#### [AVAILABLE DATA]
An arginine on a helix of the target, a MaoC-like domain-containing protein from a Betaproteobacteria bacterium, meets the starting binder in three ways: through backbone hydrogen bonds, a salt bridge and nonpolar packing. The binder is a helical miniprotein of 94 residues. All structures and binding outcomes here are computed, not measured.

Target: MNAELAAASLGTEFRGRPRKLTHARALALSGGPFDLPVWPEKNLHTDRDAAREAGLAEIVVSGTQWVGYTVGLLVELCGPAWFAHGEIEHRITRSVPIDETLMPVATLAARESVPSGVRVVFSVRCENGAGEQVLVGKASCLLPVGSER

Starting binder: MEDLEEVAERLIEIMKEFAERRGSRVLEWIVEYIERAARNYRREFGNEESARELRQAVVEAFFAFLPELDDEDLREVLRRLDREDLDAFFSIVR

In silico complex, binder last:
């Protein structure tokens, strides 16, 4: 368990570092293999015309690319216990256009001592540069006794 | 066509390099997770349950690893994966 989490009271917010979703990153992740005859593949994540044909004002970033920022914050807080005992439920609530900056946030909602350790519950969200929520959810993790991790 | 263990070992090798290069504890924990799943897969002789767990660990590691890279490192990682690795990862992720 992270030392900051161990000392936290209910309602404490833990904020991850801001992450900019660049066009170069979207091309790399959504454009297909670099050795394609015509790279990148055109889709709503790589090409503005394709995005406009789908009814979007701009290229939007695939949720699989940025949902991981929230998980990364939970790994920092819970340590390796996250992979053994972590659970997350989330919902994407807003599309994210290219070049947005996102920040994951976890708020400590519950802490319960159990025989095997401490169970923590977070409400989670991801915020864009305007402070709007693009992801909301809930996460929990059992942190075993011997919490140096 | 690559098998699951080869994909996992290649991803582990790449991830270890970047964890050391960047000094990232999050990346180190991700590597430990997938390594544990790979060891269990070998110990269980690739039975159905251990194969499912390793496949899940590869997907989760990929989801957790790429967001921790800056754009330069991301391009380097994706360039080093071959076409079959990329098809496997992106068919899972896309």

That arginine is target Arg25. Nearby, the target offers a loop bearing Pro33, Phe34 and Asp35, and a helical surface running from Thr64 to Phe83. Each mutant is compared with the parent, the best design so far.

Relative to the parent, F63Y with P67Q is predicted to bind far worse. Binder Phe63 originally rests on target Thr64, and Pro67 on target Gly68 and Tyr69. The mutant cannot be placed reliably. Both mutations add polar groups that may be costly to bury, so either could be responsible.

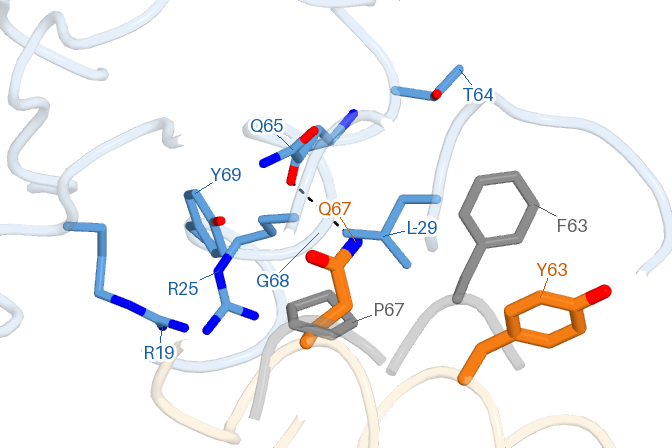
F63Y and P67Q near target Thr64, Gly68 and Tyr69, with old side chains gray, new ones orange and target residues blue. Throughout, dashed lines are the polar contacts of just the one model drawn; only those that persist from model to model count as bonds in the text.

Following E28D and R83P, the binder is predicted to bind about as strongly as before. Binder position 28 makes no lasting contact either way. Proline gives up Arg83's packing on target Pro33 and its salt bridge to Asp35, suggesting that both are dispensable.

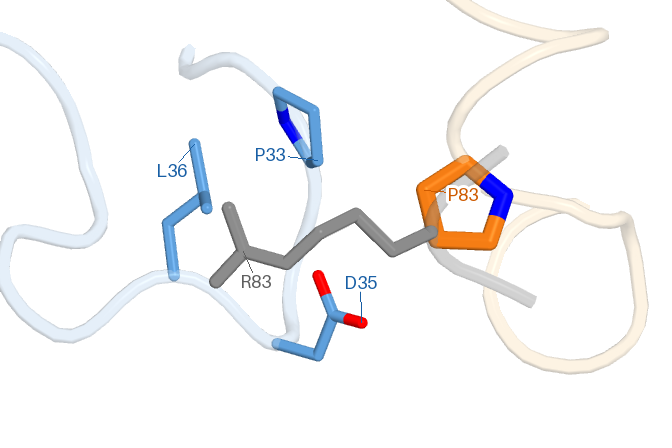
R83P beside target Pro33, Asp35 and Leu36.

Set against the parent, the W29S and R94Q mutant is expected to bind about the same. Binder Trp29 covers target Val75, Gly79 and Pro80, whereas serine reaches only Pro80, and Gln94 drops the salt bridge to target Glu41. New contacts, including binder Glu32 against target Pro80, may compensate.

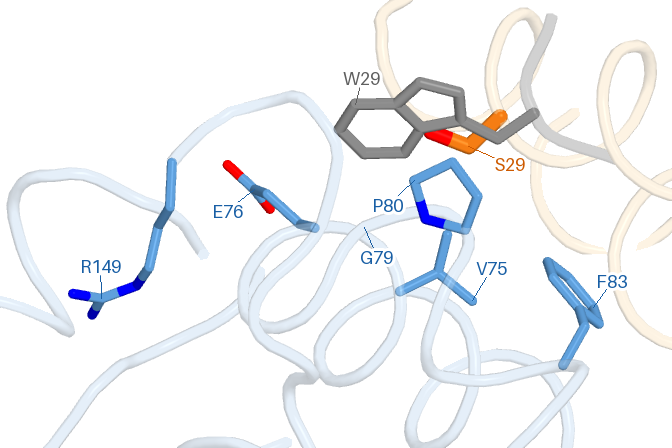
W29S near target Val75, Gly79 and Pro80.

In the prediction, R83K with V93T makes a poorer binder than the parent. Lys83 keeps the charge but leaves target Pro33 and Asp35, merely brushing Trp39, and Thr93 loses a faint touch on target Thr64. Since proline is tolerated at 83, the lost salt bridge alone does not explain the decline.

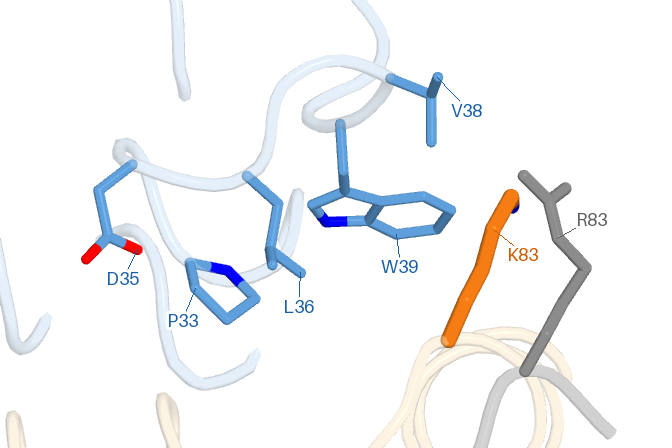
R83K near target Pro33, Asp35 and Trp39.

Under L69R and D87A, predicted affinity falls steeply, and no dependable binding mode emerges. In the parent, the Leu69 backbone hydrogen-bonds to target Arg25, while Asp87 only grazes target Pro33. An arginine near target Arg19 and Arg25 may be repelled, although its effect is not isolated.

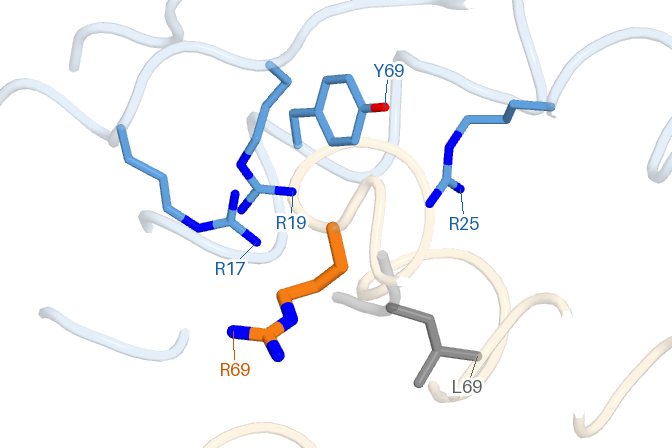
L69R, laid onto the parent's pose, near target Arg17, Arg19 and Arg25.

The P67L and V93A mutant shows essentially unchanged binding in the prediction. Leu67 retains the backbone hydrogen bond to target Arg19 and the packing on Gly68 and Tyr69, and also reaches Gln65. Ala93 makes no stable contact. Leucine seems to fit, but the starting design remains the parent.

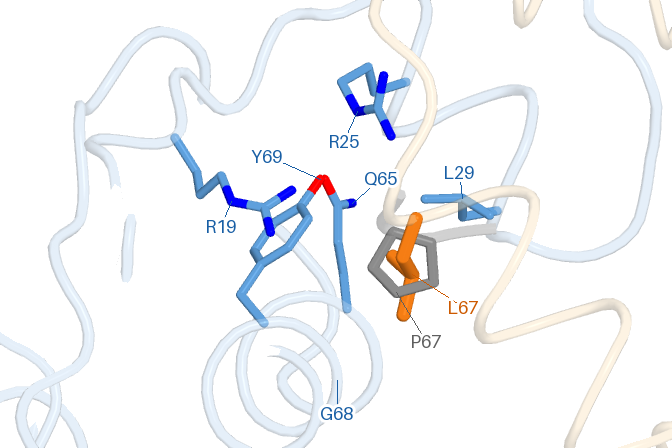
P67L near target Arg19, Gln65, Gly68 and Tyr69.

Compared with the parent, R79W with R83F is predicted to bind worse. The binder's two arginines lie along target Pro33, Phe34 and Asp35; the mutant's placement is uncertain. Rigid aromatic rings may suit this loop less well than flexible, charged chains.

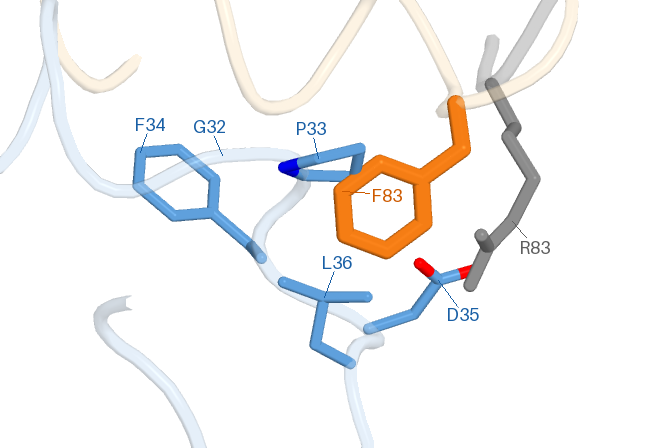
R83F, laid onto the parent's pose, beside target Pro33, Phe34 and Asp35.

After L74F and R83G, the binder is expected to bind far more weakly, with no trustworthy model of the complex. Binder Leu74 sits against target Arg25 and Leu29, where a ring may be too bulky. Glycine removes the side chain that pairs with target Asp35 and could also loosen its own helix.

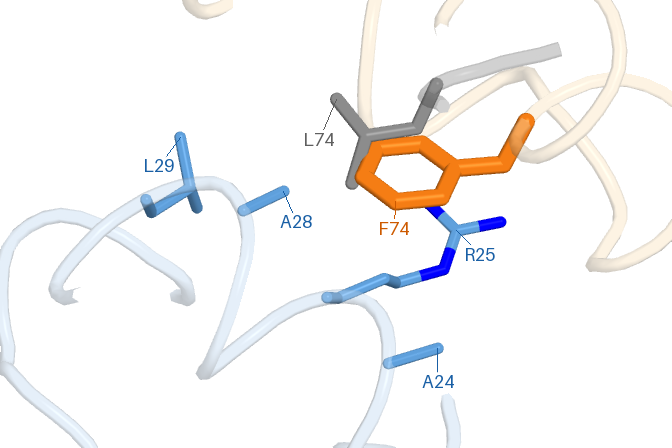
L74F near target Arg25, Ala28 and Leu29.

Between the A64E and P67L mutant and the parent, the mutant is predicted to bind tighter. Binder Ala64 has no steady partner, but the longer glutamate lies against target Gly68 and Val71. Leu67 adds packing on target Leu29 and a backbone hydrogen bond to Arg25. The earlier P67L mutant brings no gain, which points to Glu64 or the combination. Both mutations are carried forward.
...
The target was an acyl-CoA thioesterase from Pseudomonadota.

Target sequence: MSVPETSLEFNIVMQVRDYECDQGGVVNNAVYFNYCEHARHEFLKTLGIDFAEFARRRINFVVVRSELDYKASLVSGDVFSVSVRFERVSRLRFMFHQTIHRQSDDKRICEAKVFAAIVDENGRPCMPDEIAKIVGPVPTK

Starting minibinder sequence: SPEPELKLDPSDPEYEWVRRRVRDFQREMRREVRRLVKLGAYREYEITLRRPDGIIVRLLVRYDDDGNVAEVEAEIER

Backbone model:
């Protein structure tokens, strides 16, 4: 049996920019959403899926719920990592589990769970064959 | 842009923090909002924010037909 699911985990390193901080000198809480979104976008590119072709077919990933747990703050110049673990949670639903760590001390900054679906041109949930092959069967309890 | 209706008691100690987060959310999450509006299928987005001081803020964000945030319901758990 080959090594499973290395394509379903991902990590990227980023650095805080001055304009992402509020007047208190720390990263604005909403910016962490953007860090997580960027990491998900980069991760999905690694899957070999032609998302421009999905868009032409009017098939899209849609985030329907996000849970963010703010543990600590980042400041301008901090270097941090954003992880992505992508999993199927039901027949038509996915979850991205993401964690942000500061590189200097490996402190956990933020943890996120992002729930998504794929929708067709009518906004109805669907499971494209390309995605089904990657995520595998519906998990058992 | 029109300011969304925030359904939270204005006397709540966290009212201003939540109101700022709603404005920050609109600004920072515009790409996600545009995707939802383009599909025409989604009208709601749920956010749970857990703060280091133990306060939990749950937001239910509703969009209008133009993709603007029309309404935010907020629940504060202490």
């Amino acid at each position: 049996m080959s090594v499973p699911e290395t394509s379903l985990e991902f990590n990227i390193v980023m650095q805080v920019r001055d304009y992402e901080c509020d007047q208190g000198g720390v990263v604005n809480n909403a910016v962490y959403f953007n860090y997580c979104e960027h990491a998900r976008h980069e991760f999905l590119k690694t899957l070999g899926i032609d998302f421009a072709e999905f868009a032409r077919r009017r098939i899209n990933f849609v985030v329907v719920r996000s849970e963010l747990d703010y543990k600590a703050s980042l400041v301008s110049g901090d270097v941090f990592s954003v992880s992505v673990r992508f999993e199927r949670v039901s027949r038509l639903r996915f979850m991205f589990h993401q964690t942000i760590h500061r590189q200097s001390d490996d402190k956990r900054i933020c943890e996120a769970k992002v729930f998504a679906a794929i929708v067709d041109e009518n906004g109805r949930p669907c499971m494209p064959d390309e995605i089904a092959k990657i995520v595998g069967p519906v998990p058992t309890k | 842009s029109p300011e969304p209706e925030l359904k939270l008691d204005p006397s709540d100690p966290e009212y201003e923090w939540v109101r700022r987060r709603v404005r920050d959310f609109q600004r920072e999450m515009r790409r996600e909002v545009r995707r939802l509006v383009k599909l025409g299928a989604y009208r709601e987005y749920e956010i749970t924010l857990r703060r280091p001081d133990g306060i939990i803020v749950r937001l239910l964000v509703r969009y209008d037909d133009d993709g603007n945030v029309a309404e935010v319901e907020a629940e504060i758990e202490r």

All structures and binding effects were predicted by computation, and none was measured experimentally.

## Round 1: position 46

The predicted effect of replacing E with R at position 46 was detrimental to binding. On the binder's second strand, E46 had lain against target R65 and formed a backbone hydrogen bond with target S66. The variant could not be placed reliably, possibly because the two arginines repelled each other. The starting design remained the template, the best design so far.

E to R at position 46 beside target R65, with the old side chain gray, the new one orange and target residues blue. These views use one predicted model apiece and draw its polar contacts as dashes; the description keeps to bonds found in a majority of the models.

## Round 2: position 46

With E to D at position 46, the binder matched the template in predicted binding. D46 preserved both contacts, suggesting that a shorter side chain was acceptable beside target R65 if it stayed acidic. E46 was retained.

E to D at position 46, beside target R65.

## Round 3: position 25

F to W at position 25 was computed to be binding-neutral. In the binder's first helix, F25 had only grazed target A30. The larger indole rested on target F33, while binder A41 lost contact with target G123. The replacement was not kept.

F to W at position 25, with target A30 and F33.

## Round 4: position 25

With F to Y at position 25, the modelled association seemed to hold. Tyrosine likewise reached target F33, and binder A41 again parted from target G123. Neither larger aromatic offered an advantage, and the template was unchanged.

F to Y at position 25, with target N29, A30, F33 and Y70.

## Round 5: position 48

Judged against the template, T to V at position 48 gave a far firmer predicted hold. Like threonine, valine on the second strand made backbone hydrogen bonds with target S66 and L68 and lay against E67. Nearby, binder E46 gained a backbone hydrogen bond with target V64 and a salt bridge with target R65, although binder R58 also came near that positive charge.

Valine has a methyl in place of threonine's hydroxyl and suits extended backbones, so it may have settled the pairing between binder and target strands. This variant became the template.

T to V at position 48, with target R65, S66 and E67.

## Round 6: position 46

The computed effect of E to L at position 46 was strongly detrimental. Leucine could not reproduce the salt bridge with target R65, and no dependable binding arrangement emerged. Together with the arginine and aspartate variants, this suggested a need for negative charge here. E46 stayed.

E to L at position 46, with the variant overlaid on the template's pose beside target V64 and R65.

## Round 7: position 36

#### [TASK ITEM]
Determine how many lines above contain the string "onto". Give only that number.

#### [ANSWER AREA]
2